What is required — Where a line in the material below has the string "EVQLVESGGGLVQAGGSLRLSCVASGITVSESILAWYRQPPGNERDWVATIFRGIKLYADSVKGRFTVSRDNAKNTLYLQMNSLEPEDTATYYCWDPGNKIWGQGTLVTVSS", please report it.

Dataset records —

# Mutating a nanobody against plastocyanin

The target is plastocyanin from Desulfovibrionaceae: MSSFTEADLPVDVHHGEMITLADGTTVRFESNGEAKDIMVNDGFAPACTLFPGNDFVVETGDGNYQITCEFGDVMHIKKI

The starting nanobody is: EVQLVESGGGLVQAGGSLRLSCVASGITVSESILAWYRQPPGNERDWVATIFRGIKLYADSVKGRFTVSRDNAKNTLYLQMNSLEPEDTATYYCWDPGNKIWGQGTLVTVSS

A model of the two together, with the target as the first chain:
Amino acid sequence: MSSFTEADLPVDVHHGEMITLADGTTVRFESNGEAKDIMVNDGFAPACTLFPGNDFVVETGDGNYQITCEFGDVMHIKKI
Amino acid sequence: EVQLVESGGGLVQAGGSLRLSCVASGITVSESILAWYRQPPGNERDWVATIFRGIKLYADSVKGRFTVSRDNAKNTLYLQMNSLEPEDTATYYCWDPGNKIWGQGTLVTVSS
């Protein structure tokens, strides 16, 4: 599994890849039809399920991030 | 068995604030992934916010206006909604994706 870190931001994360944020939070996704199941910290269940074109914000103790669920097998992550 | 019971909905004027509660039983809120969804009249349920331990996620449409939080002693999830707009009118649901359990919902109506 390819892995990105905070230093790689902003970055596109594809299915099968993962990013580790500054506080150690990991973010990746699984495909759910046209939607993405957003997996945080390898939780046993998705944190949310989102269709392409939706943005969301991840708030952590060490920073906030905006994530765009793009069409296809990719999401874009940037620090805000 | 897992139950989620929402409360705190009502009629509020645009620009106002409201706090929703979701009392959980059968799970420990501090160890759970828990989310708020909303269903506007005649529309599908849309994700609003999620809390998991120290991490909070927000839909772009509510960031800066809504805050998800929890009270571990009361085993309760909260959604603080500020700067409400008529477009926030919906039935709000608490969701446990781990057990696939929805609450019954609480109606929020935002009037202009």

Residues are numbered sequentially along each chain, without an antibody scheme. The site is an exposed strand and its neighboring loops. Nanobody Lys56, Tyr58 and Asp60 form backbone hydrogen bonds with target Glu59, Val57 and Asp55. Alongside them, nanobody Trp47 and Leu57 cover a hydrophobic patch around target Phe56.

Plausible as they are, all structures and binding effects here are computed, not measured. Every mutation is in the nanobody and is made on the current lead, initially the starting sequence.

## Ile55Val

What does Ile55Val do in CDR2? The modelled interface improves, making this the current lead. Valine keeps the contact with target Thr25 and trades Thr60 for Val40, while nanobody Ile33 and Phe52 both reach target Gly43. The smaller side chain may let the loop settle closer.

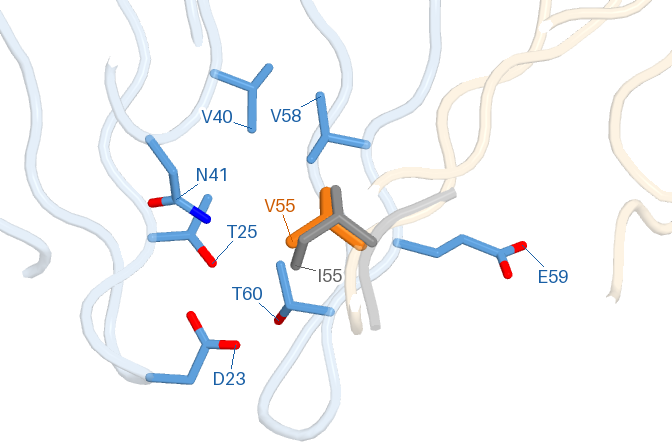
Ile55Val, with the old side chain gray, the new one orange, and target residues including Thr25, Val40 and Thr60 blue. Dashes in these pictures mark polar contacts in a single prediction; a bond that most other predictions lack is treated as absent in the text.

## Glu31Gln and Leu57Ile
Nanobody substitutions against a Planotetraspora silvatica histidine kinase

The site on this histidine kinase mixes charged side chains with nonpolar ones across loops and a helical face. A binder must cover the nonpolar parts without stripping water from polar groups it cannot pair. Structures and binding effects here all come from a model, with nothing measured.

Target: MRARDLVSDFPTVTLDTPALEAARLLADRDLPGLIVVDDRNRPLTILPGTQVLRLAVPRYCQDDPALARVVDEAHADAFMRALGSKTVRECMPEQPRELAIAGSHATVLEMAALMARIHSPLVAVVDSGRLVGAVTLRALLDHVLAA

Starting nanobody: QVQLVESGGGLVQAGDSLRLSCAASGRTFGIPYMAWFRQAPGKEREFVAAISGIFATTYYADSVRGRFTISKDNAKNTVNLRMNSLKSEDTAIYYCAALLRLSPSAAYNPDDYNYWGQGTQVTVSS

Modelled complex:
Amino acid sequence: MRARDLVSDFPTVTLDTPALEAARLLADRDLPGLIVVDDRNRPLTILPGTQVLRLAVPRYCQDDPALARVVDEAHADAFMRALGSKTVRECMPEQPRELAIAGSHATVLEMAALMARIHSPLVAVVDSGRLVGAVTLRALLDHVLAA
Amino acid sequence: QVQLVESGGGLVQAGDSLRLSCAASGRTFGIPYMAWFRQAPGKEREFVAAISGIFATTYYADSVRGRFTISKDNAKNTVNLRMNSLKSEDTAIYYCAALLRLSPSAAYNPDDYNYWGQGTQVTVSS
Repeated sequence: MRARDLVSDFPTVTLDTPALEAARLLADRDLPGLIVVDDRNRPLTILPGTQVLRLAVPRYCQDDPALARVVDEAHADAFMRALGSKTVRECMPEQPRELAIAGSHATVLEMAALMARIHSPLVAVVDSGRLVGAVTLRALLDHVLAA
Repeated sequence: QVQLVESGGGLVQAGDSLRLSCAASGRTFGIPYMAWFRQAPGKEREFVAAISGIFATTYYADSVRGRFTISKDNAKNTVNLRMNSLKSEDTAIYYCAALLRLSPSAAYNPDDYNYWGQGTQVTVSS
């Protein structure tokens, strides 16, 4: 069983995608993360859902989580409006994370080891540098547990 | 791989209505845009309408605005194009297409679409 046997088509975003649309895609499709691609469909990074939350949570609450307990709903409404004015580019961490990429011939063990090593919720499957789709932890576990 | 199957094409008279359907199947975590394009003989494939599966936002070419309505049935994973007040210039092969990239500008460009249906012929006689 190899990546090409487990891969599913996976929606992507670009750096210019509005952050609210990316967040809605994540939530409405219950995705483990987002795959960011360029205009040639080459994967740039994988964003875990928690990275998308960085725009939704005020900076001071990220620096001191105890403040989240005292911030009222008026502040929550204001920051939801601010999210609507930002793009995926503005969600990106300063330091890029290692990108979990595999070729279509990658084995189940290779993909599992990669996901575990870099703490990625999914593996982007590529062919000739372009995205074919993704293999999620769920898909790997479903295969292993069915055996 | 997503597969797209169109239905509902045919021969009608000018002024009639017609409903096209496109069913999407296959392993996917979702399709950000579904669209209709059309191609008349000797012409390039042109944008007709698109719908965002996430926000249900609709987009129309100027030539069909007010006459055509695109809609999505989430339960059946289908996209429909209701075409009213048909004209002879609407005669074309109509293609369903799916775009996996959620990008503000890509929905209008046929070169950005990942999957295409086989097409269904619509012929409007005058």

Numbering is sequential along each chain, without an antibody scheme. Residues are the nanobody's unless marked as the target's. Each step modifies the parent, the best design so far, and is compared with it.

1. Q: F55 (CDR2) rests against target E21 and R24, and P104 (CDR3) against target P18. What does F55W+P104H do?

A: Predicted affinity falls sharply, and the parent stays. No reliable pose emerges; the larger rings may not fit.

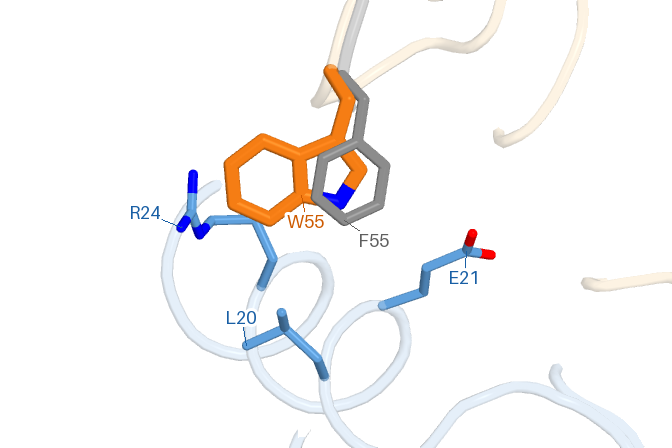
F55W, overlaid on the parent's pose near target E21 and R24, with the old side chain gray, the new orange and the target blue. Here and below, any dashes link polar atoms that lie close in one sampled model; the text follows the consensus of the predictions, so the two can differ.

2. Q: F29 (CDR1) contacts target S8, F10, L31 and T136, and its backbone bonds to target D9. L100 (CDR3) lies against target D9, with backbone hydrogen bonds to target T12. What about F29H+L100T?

Task answer —
The starting nanobody is: EVQLVESGGGLVQAGGSLRLSCVASGITVSESILAWYRQPPGNERDWVATIFRGIKLYADSVKGRFTVSRDNAKNTLYLQMNSLEPEDTATYYCWDPGNKIWGQGTLVTVSS
Amino acid sequence: EVQLVESGGGLVQAGGSLRLSCVASGITVSESILAWYRQPPGNERDWVATIFRGIKLYADSVKGRFTVSRDNAKNTLYLQMNSLEPEDTATYYCWDPGNKIWGQGTLVTVSS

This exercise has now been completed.